_DESCRIPTION OF THE TASK_. Scan the records below and copy every line that contains the string "second".

(Beginning of DATA PROVIDED)

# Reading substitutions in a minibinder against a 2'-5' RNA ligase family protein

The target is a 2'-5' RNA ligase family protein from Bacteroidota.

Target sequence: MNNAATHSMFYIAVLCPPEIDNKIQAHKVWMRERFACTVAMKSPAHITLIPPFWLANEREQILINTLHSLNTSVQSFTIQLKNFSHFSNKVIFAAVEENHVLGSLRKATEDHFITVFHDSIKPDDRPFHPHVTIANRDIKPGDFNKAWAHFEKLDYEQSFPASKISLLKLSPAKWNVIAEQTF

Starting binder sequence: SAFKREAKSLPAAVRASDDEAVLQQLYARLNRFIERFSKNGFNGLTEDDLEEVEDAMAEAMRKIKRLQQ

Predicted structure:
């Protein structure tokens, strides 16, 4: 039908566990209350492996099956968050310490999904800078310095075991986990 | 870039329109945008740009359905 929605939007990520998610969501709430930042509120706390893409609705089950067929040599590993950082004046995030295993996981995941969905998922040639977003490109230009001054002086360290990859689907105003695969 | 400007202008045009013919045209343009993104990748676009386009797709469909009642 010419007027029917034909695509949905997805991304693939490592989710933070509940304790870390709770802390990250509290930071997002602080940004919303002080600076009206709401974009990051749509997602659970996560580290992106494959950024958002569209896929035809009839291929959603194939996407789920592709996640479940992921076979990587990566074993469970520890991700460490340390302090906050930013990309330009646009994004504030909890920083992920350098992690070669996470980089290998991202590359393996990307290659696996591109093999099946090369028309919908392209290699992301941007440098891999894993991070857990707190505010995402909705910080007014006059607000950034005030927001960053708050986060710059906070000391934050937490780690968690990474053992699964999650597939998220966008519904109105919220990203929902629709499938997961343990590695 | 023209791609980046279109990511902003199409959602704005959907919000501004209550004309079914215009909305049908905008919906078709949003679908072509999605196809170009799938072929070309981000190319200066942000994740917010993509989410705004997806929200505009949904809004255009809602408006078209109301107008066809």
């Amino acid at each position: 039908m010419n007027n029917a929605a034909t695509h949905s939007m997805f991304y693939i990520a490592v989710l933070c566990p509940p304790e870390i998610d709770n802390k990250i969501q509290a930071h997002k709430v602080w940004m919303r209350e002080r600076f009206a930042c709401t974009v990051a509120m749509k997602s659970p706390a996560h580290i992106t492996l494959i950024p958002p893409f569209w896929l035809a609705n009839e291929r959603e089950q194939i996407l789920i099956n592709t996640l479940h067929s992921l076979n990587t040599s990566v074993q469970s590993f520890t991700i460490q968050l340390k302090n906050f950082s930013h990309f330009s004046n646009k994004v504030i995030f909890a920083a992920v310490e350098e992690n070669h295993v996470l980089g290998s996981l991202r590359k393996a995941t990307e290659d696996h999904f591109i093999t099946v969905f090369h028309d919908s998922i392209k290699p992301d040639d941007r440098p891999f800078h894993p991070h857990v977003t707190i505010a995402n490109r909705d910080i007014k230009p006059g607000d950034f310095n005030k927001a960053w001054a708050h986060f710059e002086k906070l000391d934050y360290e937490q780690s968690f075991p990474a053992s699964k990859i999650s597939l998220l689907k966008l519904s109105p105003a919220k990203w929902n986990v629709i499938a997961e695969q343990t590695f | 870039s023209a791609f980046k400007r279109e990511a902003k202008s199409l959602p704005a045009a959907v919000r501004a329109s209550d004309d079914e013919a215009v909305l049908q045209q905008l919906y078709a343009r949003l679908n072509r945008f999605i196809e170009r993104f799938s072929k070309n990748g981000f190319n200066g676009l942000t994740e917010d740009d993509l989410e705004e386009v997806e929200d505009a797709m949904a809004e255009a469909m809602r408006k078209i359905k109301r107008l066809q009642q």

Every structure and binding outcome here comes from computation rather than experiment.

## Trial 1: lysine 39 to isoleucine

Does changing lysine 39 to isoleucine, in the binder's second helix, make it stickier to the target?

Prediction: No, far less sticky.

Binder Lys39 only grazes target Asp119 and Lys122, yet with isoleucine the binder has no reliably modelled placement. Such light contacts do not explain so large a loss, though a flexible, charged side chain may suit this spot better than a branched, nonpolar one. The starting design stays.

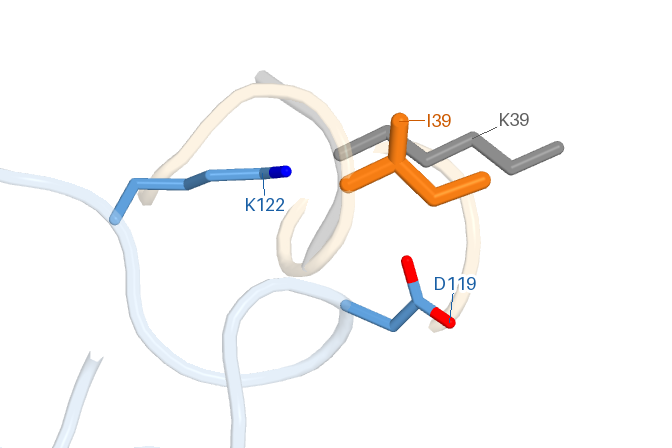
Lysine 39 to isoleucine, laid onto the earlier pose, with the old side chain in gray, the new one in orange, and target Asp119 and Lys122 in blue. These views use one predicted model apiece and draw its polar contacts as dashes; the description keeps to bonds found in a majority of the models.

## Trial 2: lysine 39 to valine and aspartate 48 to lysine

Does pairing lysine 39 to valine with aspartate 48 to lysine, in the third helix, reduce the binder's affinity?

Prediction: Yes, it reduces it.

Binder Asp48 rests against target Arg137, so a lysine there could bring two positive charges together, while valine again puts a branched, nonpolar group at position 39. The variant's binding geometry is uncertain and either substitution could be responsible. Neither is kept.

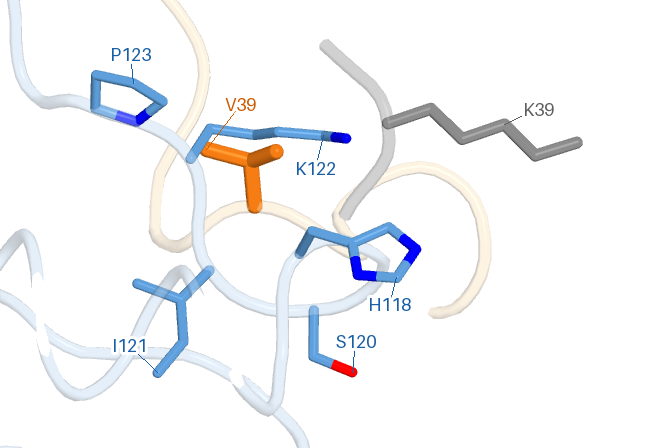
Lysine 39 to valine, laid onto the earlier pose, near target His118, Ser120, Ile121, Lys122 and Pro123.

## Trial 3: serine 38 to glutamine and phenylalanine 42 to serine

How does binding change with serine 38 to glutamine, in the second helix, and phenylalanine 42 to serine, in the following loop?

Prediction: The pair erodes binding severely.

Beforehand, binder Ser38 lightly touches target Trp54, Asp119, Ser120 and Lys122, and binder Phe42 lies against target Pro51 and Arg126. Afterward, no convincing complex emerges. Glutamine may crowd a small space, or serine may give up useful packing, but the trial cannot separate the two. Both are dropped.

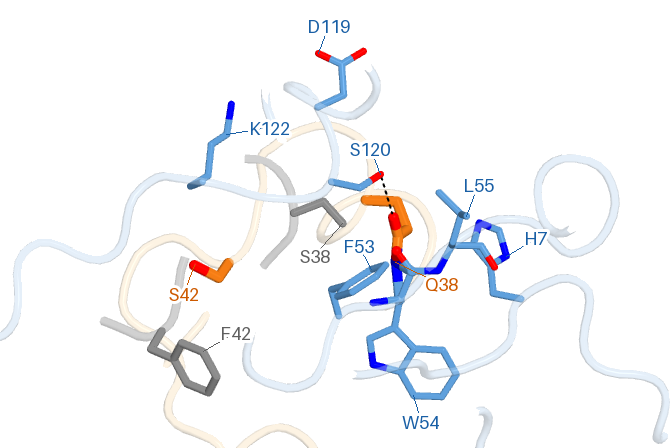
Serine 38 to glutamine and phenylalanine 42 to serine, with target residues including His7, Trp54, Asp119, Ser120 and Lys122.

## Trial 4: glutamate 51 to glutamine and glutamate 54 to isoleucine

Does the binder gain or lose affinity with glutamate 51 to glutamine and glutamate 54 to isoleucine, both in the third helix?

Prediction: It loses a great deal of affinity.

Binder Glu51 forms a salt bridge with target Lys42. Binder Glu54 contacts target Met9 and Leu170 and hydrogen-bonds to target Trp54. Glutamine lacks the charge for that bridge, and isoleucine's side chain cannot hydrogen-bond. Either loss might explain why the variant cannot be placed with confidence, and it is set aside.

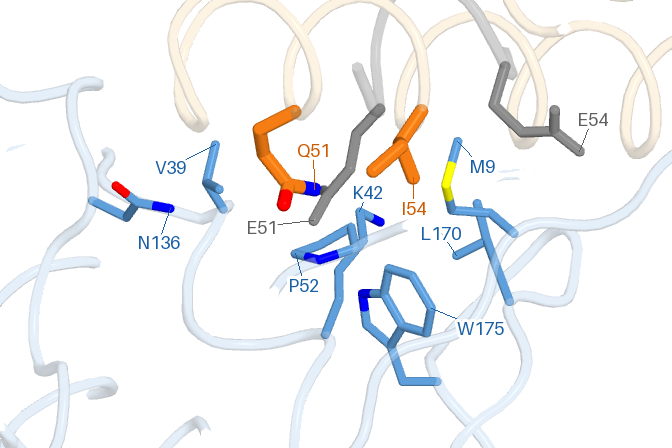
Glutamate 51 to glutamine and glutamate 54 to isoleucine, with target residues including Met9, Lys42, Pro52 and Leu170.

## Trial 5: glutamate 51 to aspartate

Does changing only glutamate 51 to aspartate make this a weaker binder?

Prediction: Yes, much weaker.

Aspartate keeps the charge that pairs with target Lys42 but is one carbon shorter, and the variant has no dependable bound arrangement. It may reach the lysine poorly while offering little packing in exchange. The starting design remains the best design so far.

(End of DATA PROVIDED)

_ANSWER SPACE_.
Does changing lysine 39 to isoleucine, in the binder's second helix, make it stickier to the target?
How does binding change with serine 38 to glutamine, in the second helix, and phenylalanine 42 to serine, in the following loop?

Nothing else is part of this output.